The silver component
just to the right of the ASA Centauri board is the GPS unit. This acquires
GPS in NMEA compatible strings and sends the information to the Rabbit via
9600 baud serial line. The rather large green board directly below the GPS
and Centauri board is the Rabbit RCM 2300 prototyping board. We chose to
use the protoboard for its ease of interfacing to the Rabbit processor and
for its own board power regulation. In future ASA flights we will replace
this protoboard and integrate it into the ASA Centauri II board, which is
coming very soon. The Rabbit RCM2300 is the flight vehicle processor. Our
good friends from Rabbit Semiconductor graciously donated 3 development
kits to our project.

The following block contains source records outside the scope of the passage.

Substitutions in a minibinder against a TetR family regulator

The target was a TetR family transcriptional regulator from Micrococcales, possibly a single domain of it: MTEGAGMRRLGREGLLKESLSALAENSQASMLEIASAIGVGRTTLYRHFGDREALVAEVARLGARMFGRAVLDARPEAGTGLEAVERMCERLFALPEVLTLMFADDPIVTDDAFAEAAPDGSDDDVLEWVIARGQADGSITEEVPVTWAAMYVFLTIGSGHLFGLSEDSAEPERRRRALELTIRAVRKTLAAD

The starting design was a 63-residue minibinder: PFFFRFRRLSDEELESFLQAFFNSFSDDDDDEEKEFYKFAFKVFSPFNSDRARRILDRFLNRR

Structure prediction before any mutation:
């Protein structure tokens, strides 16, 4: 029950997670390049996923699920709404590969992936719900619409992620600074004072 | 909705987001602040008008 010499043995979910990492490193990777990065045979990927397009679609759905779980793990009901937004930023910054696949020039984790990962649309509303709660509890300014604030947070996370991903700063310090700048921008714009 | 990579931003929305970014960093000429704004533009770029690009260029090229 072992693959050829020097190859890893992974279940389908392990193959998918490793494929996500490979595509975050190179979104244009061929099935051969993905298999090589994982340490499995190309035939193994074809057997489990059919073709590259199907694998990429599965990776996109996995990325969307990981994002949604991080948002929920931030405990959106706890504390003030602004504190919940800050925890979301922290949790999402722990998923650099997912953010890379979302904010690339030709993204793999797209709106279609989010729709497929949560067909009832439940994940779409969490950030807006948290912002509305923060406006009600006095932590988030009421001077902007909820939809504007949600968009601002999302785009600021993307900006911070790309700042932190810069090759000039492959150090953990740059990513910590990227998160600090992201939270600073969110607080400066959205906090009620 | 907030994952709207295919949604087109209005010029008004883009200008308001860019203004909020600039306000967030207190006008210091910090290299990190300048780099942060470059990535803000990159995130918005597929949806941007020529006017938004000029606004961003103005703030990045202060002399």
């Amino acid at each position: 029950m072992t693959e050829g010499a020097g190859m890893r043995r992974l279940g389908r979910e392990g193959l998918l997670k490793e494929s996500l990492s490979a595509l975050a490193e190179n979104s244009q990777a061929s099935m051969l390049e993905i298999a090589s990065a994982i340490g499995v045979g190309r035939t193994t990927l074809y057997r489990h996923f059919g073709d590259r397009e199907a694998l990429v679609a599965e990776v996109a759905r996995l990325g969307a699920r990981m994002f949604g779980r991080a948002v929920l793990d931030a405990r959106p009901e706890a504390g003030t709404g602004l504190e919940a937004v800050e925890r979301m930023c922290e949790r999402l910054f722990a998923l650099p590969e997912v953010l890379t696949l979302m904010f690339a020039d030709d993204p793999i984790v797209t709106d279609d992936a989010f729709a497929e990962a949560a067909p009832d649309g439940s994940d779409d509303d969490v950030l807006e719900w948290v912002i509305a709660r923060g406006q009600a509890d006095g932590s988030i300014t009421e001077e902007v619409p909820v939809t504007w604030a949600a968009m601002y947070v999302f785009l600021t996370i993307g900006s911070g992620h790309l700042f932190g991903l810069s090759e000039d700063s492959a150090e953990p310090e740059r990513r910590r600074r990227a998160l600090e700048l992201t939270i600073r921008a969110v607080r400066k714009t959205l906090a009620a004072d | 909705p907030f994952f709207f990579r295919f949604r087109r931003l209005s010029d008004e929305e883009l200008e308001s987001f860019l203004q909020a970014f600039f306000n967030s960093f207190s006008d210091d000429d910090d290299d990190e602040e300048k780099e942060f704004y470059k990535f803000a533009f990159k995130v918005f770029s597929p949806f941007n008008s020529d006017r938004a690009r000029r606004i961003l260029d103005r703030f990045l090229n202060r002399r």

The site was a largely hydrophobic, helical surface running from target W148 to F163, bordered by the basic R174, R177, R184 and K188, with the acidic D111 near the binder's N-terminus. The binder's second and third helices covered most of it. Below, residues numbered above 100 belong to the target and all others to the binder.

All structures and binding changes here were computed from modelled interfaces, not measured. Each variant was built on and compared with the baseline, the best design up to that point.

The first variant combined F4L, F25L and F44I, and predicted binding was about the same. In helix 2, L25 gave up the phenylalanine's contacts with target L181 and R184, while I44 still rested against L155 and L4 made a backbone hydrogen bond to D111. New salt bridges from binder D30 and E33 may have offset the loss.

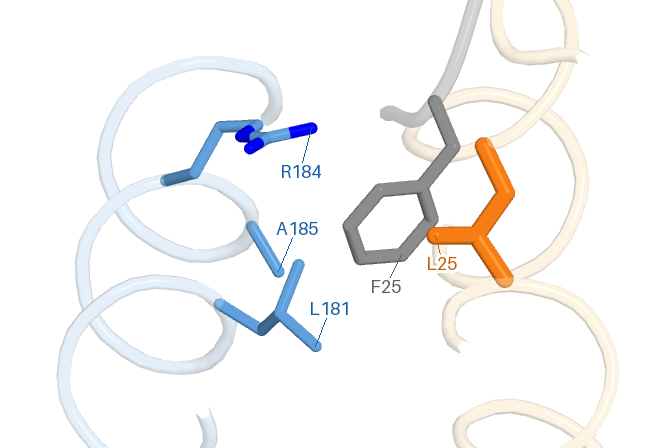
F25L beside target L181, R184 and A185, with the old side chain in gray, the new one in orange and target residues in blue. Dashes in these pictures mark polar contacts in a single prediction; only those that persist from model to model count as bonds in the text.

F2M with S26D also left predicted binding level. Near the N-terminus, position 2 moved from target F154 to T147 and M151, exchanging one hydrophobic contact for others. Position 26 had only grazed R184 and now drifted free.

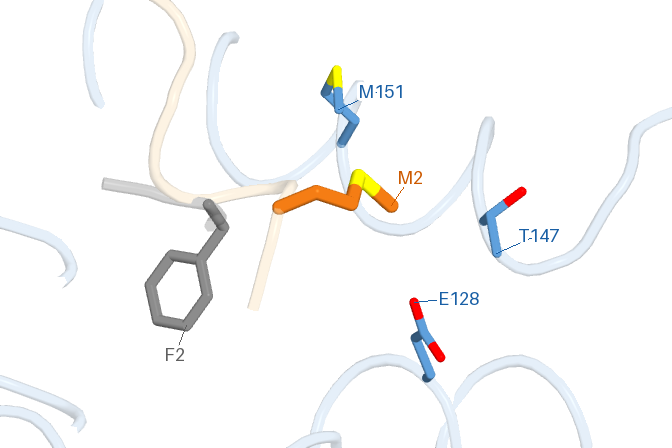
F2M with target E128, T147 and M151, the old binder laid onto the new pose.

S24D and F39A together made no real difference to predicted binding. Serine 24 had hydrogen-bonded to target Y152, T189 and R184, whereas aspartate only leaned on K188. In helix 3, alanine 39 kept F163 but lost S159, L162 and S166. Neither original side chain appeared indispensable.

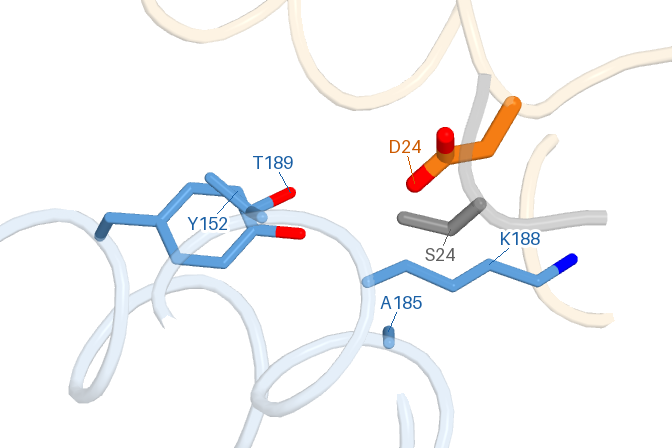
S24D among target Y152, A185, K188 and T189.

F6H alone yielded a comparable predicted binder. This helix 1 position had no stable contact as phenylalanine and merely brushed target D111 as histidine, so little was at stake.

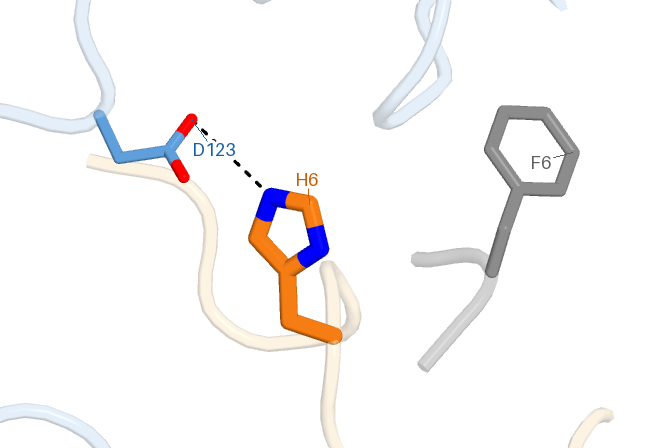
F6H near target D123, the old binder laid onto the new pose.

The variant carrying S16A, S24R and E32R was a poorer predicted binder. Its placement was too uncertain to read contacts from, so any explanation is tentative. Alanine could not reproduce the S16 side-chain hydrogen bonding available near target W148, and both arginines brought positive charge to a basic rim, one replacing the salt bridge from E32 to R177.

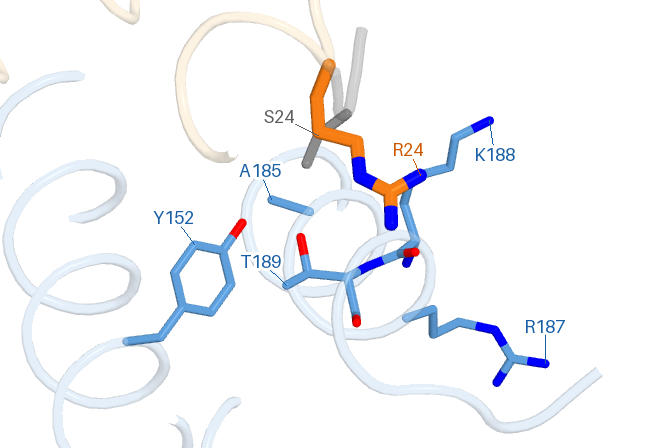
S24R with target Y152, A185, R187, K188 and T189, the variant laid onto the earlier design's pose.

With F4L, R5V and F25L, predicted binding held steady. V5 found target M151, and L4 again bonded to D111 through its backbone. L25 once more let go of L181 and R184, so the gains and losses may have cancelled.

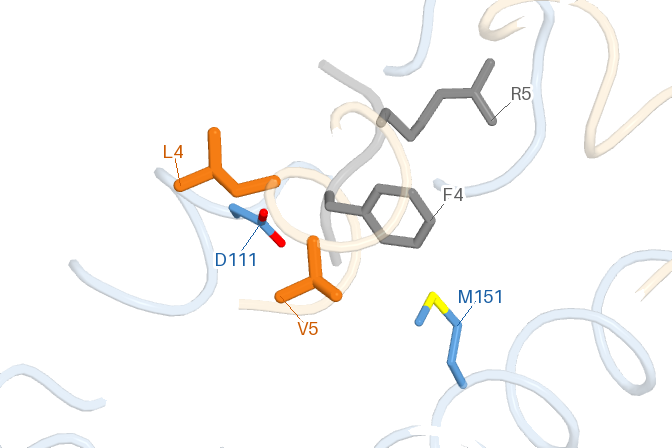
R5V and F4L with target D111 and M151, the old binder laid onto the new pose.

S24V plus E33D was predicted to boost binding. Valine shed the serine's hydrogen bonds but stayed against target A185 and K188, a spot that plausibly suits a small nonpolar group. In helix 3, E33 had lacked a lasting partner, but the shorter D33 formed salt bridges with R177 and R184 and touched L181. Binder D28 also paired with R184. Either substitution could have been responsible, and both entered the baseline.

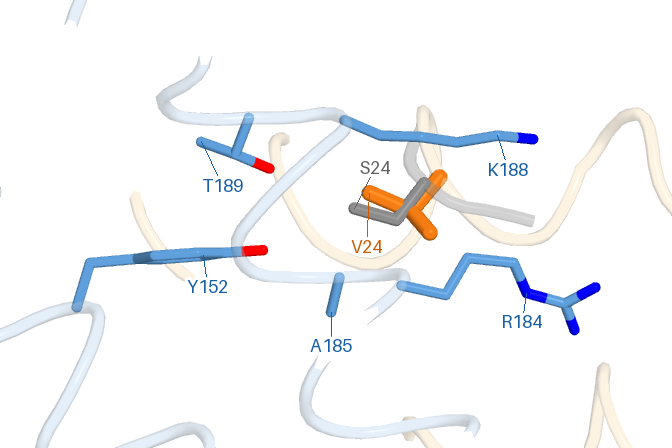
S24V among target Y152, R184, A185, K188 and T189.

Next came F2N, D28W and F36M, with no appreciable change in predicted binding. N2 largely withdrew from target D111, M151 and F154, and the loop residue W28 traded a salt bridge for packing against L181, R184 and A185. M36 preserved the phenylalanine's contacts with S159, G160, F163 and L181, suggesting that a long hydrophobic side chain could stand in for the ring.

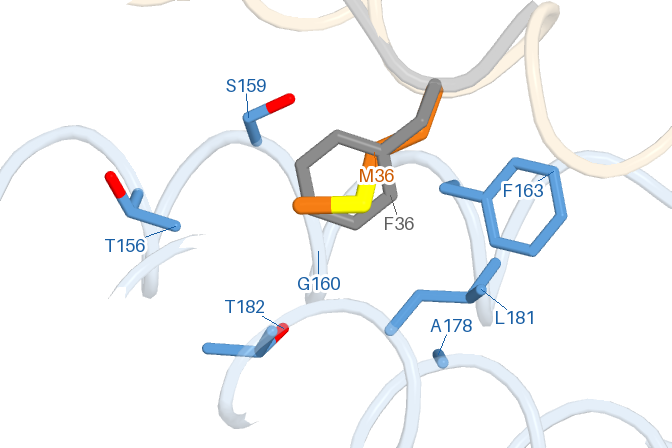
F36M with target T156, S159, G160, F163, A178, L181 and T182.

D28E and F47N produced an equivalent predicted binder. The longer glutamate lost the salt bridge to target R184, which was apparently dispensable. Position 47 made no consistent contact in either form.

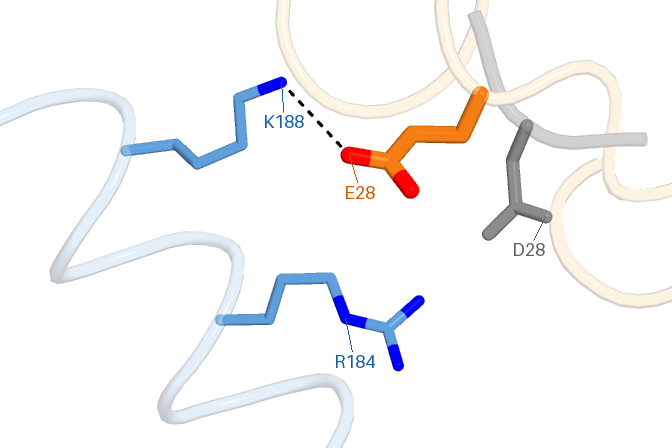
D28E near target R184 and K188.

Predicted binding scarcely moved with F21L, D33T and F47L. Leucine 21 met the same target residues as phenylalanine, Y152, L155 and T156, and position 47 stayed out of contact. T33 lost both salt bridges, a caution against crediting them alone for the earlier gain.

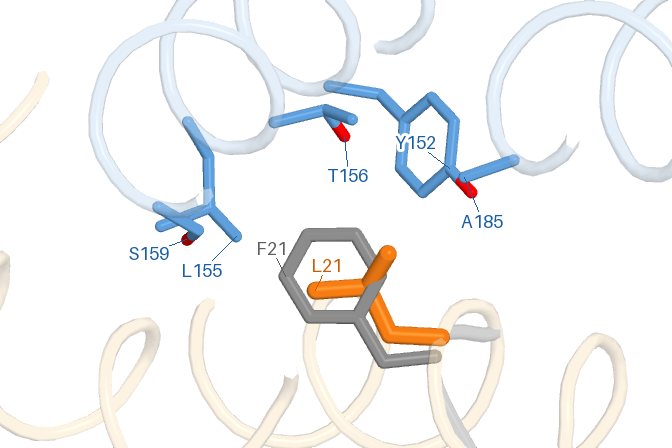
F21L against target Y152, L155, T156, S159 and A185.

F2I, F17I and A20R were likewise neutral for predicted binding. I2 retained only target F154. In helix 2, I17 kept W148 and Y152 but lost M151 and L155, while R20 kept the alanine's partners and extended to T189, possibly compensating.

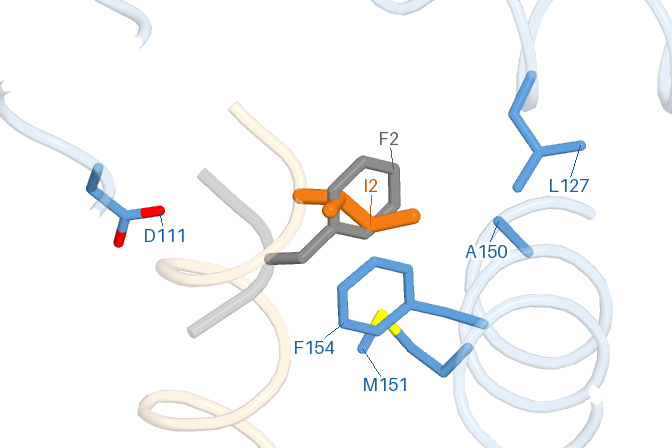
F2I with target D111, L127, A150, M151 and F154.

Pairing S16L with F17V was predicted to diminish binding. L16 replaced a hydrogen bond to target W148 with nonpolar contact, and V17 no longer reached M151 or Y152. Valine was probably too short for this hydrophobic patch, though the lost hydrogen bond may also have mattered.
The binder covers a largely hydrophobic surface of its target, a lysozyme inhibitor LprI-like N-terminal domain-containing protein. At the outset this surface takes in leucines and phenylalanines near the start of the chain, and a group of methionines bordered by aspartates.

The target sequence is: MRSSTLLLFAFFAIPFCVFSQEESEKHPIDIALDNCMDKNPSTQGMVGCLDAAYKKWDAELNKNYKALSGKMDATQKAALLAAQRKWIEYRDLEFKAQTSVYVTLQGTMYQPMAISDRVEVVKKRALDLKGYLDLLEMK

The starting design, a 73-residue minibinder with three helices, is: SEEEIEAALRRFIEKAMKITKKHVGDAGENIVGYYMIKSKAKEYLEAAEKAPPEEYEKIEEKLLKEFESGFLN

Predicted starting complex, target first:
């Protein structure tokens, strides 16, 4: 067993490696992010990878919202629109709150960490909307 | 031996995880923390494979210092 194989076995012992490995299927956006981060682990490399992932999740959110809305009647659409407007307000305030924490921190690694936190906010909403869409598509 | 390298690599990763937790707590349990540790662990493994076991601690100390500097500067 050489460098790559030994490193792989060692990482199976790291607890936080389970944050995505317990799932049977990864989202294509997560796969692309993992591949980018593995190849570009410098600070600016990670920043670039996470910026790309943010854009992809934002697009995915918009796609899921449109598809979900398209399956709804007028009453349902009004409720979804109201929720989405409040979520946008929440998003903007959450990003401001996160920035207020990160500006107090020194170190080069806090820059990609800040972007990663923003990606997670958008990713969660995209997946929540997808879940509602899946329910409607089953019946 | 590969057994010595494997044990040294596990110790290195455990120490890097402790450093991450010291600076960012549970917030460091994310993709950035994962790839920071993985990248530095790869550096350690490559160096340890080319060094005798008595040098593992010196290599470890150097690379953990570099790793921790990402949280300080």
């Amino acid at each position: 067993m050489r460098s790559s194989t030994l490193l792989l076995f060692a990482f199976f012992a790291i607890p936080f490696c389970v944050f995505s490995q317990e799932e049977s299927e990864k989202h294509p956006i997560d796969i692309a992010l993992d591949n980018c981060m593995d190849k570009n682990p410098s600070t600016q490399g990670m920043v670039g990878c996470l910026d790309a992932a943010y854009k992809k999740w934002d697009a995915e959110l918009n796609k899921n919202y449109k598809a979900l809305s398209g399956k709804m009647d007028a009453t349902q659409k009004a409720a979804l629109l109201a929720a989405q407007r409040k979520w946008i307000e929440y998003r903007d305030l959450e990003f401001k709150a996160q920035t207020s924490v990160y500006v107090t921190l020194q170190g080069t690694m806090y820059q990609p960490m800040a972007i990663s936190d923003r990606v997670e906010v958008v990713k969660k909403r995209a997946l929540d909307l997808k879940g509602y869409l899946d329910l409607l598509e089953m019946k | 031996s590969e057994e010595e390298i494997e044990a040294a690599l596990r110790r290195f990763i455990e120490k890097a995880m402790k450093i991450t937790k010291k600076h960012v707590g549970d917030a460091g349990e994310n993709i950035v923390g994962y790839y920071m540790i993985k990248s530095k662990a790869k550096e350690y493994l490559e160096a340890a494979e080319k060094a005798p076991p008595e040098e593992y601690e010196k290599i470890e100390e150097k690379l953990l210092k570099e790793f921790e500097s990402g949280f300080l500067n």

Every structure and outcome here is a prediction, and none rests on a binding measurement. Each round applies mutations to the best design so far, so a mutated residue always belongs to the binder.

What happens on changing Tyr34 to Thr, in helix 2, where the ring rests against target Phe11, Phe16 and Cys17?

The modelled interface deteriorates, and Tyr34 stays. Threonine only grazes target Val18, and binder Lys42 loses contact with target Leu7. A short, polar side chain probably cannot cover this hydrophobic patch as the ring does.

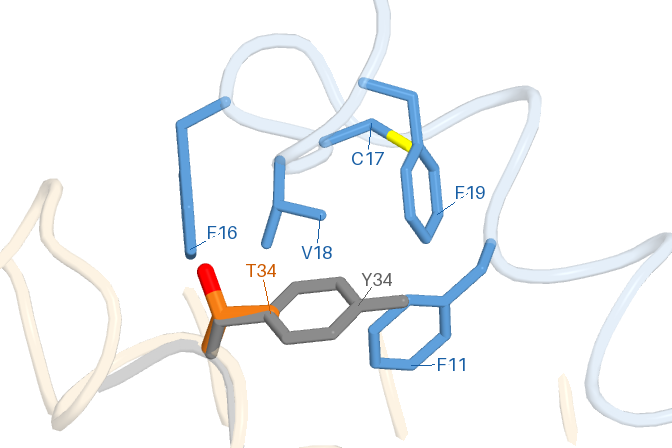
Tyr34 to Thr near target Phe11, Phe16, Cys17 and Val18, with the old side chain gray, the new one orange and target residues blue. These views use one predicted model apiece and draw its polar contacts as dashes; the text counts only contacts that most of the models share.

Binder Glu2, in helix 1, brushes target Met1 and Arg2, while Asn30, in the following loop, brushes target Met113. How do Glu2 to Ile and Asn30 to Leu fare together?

The Rabbit processor has performed flawlessly every
time it has flown. The co-state construct in the Dynamic C programming
language has been ideal for multitasking aboard the vehicle. We simply
could not be happier with the Rabbit. The Rabbit records all information
about the rocket, including the outgoing Telemetry, incoming GPS and soon
to be incoming ground commands to the rocket.
Traversing on down the
payload section, we come across the Terminal Node Controller (TNC). The TNC
takes in the serial telemetry formatted by the Rabbit that was sent to the
Rabbit from the I2C bus on the Centauri board. The TNC then formats the
data for packet radio and sends it to our HAM radio. The Ham radio, which
is directly below the TNC on the picture, sends the data to a transmit
antenna which is located towards the middle of the rocket. This data is
received on the ground systems at a frequency of once a second. More detail
will be giving on this during the Communications section of the ground
systems.
The Last big black box
is the battery compartment. This stores all the energy for all the
components on the rocket, except for the Recovery Avionics. The rocket is
powered by 16 AA batteries that keep all the avionics going for better than
100 mins.
The middle picture is
just showing the side profile of the avionics package. It is interesting to
note that the white piece that separates the two halves of the avionics is
two pieces of fiberglass pressed onto a grounded sheet of copper. This
helps cut down on EMI/EMC transfer for the payload.
The last picture is the
back side of the avionics. This contains mainly two items. The Power
Conditioner Control Module (PCCM) and the Video Transmitter. The PCCM takes
in raw battery voltages of 12 and 24 and converts it (using a both linear
and switching regulators) to all the voltages required by the rocket. These
happen to be 3.3V, 5V, 12V, 13.8V. Each component of the rocket was tested
with each type of regulator to evaluate how it performed and then the
decision was made as to what type of regulator to use. We of course wanted
the efficiency of a switcher but wanted the EMI friendliness of a linear.
The last item in the
avionics bay is the video transmitter. This takes video from a bore sited
camera located in the nose cone of the rocket and transmits it to the
ground. Again more detail will be given to this in the Communications
section of the Ground Systems.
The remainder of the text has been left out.